Jessica, Ibu Caroline, mengangkat kepala menatap anak gadisnya tanpa mengeluarkan sepatah kata pun.

"Kau datang?" tanya Jessica dengan suara parau.

"Ya Bu aku datang."

"Kenapa kau memanggilku ibu? Apa aku kelihatan seperti ibumu? Apa kau sudah malas menganggapku istrimu?"

"Istri? Apa Ibu pikir aku adalah ayah? Aku Caroline Bu, bukan ayah."

Jessica mendengus, mengacuhkan ucapan Caroline. Kini Caroline bisa melihat bahwa ibunya sedang mabuk.

Mata Jessica merah dan nafasnya bau alkohol.

"Sudahlah. Aku tahu kau pasti mengutukku agar aku masuk neraka ya kan?" Racau Jessica.

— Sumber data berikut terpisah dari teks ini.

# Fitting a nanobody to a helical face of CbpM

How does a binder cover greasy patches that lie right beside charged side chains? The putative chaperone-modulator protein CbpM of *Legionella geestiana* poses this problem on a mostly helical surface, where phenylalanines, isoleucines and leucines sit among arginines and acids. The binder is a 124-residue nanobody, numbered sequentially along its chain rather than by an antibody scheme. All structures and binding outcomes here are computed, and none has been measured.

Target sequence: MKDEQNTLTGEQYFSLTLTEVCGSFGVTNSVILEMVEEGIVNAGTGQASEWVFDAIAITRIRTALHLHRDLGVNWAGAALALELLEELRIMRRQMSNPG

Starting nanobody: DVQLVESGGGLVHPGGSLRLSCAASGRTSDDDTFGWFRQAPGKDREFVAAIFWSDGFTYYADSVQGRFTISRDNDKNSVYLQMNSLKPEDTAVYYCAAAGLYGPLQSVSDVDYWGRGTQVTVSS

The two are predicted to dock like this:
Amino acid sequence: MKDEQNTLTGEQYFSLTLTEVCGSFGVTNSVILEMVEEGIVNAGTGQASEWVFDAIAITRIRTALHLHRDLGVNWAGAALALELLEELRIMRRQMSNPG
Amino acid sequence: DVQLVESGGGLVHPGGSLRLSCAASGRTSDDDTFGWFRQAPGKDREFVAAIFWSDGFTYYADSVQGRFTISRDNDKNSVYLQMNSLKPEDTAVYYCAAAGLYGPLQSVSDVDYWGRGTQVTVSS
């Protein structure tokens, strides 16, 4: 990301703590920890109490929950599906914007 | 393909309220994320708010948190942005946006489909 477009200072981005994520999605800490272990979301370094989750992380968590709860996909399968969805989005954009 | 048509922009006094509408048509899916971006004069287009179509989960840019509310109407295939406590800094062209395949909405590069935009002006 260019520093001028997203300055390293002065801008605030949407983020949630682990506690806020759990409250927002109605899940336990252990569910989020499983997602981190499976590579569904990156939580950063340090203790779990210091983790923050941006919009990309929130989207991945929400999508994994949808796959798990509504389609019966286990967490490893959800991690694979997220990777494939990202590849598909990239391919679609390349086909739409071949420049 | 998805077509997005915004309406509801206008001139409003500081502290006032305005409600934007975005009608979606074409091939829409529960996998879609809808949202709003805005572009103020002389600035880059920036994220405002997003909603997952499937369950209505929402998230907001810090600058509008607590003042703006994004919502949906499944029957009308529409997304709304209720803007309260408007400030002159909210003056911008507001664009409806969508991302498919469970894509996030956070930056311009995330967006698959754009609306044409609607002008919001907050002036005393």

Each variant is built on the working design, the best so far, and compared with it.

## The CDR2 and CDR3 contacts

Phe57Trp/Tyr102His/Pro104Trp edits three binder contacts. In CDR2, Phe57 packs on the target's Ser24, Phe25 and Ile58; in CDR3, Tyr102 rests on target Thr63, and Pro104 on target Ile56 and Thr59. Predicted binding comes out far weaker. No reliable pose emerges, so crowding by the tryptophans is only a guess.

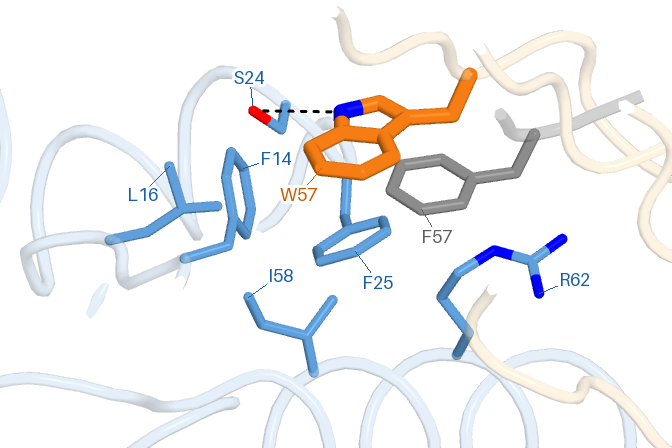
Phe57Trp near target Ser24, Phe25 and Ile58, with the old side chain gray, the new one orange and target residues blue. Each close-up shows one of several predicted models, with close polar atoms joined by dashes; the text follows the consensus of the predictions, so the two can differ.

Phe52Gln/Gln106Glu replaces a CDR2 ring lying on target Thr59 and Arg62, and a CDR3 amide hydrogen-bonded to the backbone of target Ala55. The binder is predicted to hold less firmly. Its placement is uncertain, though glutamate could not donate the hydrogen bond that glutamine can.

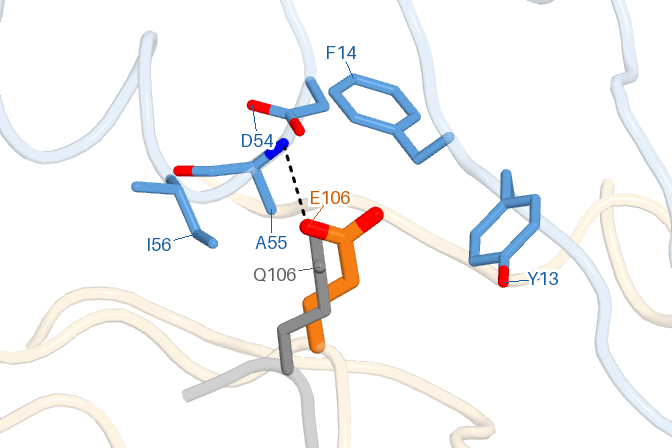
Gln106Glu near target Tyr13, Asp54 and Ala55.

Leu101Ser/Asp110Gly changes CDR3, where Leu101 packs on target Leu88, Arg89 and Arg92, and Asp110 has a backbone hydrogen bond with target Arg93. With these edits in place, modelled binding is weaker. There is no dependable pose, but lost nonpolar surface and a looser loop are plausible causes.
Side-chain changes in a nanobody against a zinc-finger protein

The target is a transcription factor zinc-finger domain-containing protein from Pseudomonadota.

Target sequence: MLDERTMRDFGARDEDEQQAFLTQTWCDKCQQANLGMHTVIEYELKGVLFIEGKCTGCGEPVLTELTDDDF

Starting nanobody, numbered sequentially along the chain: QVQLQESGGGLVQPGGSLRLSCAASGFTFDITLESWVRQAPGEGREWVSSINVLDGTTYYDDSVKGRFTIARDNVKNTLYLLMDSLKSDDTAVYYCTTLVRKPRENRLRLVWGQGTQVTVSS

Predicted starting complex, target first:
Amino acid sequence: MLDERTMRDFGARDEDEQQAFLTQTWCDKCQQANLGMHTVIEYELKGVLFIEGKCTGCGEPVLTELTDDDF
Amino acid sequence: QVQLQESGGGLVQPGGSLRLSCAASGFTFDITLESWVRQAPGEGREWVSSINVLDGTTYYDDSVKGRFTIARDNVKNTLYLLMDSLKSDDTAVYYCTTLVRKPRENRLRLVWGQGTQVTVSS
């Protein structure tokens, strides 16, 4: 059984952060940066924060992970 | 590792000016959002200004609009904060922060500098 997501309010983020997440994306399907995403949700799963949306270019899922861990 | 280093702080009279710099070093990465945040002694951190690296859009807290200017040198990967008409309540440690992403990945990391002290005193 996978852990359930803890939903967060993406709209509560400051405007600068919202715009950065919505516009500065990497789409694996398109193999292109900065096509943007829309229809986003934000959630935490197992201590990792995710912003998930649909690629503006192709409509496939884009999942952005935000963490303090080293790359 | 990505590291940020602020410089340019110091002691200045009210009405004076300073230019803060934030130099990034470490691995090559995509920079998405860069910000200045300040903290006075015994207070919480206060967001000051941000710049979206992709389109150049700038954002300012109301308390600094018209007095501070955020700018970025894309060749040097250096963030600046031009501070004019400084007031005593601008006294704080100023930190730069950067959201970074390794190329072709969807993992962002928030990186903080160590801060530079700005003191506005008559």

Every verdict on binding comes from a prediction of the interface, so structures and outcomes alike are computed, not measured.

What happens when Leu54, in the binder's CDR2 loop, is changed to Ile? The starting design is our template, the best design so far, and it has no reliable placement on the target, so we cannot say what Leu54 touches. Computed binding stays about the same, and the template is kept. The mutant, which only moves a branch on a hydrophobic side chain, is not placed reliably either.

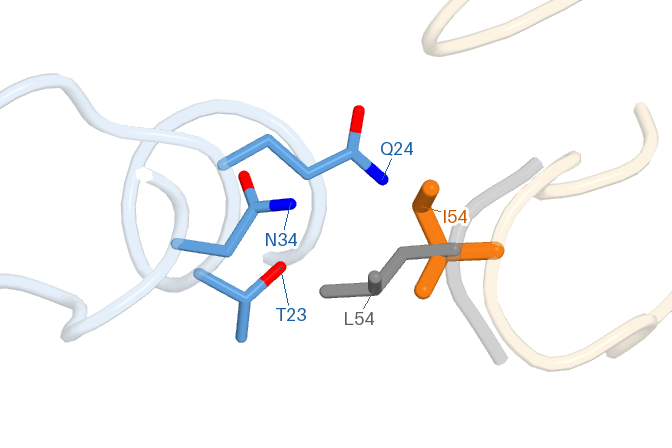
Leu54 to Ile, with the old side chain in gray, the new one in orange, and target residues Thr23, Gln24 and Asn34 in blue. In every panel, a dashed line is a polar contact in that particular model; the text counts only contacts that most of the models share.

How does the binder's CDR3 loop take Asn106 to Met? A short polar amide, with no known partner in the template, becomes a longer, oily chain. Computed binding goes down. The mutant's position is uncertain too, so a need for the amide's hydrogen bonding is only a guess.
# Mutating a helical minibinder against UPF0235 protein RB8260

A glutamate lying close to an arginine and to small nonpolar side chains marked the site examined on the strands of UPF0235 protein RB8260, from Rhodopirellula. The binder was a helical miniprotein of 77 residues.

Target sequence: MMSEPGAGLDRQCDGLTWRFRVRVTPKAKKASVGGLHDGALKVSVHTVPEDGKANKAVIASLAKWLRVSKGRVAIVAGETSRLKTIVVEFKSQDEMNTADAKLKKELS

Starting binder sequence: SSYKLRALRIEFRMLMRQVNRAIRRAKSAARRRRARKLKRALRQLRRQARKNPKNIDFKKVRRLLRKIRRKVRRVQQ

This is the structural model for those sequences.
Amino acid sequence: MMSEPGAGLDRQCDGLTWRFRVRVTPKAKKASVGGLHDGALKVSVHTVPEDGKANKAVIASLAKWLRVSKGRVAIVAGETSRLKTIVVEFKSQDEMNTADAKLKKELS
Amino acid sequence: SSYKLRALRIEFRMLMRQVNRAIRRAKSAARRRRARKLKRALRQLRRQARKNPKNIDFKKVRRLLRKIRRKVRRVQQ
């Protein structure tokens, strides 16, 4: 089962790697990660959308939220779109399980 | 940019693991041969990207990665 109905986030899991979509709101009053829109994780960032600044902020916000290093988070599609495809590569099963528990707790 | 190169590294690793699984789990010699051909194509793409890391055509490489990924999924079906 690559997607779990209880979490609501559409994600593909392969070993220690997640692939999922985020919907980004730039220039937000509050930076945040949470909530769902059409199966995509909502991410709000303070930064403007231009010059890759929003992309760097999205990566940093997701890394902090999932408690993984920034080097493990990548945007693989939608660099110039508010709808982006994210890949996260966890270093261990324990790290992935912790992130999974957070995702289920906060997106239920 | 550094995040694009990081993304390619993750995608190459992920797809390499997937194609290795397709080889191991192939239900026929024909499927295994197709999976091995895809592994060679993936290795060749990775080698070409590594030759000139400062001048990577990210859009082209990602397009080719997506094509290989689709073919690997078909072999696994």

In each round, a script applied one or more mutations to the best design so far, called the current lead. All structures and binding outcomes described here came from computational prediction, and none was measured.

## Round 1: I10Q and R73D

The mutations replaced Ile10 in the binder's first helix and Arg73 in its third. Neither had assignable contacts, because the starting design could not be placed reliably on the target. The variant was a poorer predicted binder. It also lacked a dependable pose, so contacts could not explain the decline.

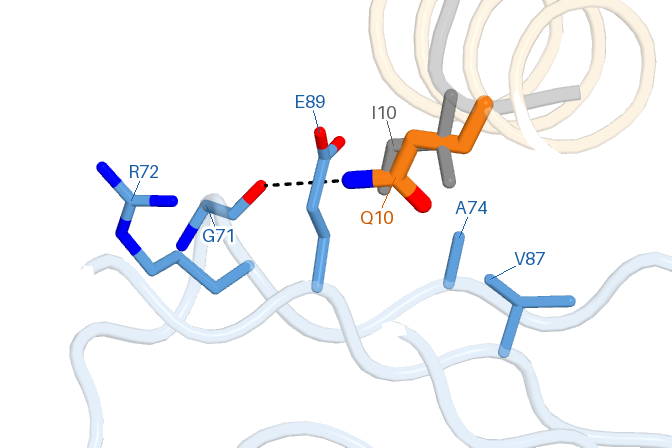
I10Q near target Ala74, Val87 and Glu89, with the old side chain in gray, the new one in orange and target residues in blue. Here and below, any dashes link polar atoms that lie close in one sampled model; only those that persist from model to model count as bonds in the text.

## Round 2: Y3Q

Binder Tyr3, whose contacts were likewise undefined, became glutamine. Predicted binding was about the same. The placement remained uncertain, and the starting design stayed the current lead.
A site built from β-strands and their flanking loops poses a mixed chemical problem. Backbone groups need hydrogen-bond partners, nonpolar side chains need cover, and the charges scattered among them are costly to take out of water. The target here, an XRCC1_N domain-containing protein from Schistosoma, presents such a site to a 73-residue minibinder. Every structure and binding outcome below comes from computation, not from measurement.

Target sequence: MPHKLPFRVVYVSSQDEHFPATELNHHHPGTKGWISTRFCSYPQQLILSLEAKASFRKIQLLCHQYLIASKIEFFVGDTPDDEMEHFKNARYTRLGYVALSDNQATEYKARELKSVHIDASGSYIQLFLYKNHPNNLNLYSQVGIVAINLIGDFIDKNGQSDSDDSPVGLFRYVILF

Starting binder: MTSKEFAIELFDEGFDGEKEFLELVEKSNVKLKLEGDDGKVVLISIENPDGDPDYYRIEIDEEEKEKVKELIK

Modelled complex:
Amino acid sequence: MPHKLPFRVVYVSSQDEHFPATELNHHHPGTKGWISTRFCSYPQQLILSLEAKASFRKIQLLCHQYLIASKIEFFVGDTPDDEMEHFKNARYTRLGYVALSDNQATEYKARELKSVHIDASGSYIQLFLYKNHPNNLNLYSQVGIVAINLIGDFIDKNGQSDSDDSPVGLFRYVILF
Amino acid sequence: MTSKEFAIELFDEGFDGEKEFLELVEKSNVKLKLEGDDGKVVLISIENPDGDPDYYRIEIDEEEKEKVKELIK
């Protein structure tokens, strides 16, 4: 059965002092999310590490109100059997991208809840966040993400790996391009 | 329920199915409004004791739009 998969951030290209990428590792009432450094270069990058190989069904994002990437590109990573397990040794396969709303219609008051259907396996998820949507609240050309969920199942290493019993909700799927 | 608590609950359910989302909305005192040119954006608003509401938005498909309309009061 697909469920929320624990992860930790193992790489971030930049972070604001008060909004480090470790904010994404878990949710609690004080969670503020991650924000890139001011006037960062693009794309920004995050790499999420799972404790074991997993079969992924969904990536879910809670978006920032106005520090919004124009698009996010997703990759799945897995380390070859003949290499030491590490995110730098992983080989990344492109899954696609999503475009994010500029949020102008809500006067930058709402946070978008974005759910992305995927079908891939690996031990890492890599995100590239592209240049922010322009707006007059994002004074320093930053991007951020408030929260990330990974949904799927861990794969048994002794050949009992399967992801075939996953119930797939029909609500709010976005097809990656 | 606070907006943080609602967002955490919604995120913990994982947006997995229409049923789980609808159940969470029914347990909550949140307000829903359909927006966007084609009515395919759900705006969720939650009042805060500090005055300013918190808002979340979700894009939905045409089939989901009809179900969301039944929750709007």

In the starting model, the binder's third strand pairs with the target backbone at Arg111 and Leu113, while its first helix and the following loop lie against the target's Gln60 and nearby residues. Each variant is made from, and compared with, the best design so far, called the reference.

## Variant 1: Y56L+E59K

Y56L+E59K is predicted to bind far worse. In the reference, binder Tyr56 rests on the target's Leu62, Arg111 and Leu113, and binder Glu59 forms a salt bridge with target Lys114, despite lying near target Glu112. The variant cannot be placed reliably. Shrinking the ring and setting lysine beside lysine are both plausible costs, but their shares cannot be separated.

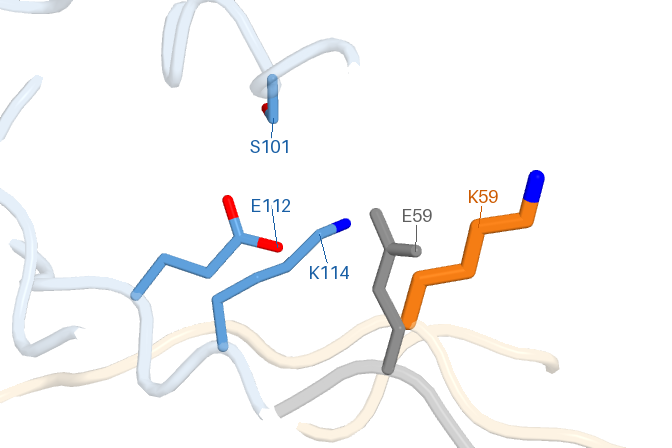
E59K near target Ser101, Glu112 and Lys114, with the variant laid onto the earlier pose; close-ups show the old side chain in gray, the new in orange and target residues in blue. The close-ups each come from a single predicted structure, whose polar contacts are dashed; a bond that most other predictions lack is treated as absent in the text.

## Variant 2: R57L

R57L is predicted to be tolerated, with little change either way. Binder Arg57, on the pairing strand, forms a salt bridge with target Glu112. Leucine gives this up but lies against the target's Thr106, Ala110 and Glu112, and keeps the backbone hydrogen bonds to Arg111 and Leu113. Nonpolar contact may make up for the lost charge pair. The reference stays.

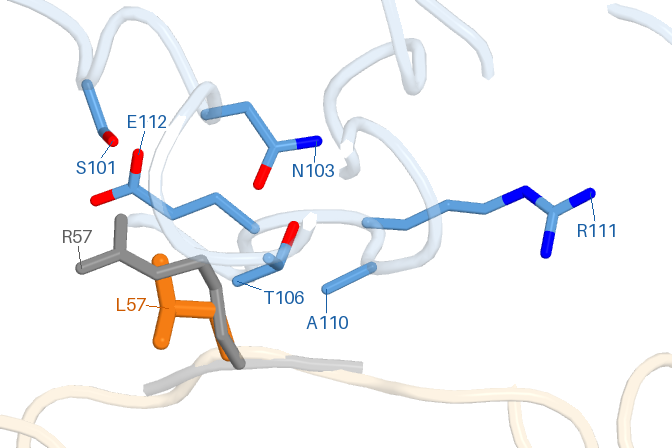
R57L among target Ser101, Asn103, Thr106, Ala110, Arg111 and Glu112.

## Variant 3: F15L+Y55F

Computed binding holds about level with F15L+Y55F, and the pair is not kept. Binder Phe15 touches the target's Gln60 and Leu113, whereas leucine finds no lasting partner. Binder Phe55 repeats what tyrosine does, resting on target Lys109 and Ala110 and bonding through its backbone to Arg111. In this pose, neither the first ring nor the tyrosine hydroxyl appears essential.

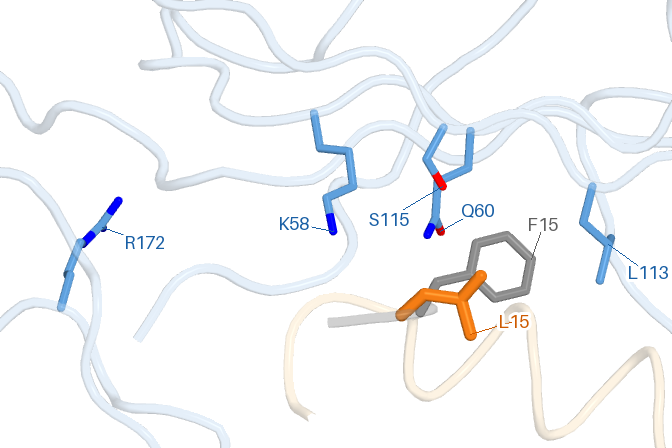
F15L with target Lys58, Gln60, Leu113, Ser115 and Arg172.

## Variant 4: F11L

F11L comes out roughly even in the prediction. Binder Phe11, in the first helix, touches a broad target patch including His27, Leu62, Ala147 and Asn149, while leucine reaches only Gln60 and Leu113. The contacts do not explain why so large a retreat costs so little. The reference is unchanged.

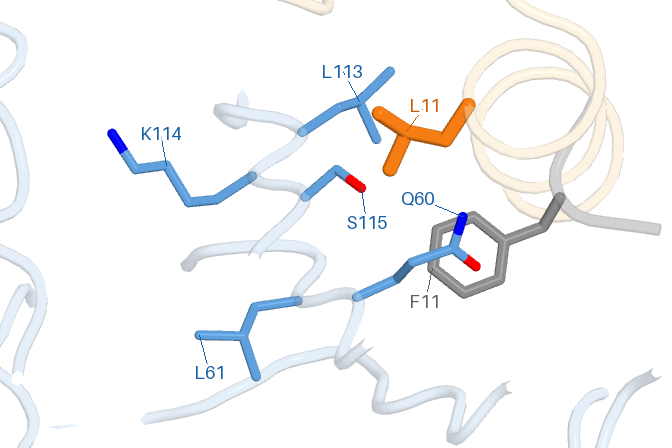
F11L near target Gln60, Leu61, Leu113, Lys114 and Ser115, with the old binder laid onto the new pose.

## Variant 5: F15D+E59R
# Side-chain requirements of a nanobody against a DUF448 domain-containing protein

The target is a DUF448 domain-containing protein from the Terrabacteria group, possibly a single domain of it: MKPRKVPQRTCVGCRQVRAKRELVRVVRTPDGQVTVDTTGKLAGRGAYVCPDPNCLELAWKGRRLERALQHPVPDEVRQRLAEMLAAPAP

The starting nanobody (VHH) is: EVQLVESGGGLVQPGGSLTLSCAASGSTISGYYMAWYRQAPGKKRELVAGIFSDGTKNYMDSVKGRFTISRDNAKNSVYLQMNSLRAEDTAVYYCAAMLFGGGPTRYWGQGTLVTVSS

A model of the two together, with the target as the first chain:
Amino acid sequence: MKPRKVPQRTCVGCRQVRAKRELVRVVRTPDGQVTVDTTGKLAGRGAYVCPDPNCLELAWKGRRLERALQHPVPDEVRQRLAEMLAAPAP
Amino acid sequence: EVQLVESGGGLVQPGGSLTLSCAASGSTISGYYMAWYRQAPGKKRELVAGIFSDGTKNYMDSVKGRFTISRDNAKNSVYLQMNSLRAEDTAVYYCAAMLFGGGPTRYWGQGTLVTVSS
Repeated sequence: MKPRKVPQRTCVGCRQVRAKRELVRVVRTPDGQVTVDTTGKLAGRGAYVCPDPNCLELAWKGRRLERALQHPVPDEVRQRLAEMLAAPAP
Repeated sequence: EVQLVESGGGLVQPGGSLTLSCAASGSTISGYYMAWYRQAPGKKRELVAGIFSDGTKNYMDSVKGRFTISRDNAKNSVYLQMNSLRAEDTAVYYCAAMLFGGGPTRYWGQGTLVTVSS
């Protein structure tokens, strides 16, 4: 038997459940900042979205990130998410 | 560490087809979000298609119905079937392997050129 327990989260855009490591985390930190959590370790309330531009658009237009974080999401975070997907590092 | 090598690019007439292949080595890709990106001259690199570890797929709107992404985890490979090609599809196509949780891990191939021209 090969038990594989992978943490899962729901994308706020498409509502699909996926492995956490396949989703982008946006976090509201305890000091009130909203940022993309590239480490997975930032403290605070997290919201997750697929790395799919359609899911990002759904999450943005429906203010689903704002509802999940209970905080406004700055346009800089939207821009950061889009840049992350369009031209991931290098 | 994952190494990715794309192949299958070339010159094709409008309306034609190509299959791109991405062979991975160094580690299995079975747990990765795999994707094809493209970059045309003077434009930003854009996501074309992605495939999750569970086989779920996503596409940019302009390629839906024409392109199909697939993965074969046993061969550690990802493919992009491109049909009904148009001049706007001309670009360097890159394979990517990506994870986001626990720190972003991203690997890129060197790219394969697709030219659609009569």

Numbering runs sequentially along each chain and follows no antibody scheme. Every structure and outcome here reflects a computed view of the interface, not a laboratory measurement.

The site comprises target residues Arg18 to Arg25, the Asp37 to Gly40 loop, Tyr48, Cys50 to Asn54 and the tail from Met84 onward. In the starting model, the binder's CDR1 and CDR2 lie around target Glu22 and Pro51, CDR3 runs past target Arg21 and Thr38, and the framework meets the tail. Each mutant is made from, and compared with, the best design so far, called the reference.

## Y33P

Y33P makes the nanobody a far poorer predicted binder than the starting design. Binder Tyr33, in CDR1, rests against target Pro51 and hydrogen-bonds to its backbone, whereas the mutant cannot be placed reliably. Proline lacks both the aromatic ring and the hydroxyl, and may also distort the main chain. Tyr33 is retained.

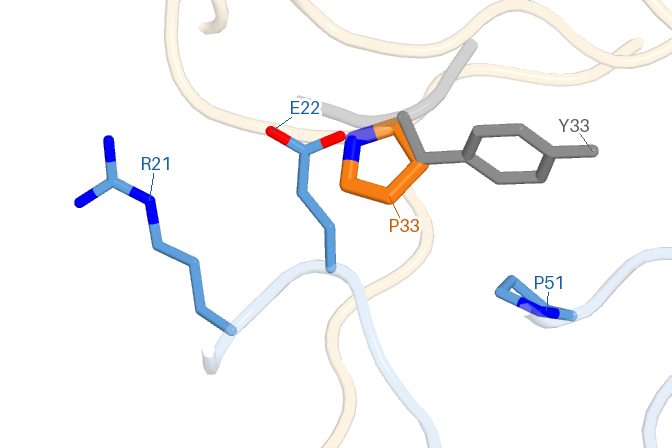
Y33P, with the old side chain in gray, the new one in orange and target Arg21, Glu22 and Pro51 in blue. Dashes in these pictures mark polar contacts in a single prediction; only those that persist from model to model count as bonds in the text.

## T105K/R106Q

"Ibu, aku rasa ibu butuh istirahat. Ayo pulang. Akan kubuatkan minuman anti mabuk," Caroline berinisiatif memapah langkah ibunya untuk pulang.

"Lepaskan!" Jessica melawan. "Aku tahu aku yang salah karena telah membunuhmu. Tapi ini semua karena kau sangat keras kepala!"

"Apa?" Seolah diguyur oleh air es, Caroline terpaku mendengar ucapan ibunya. "Ibu membunuh ayah?"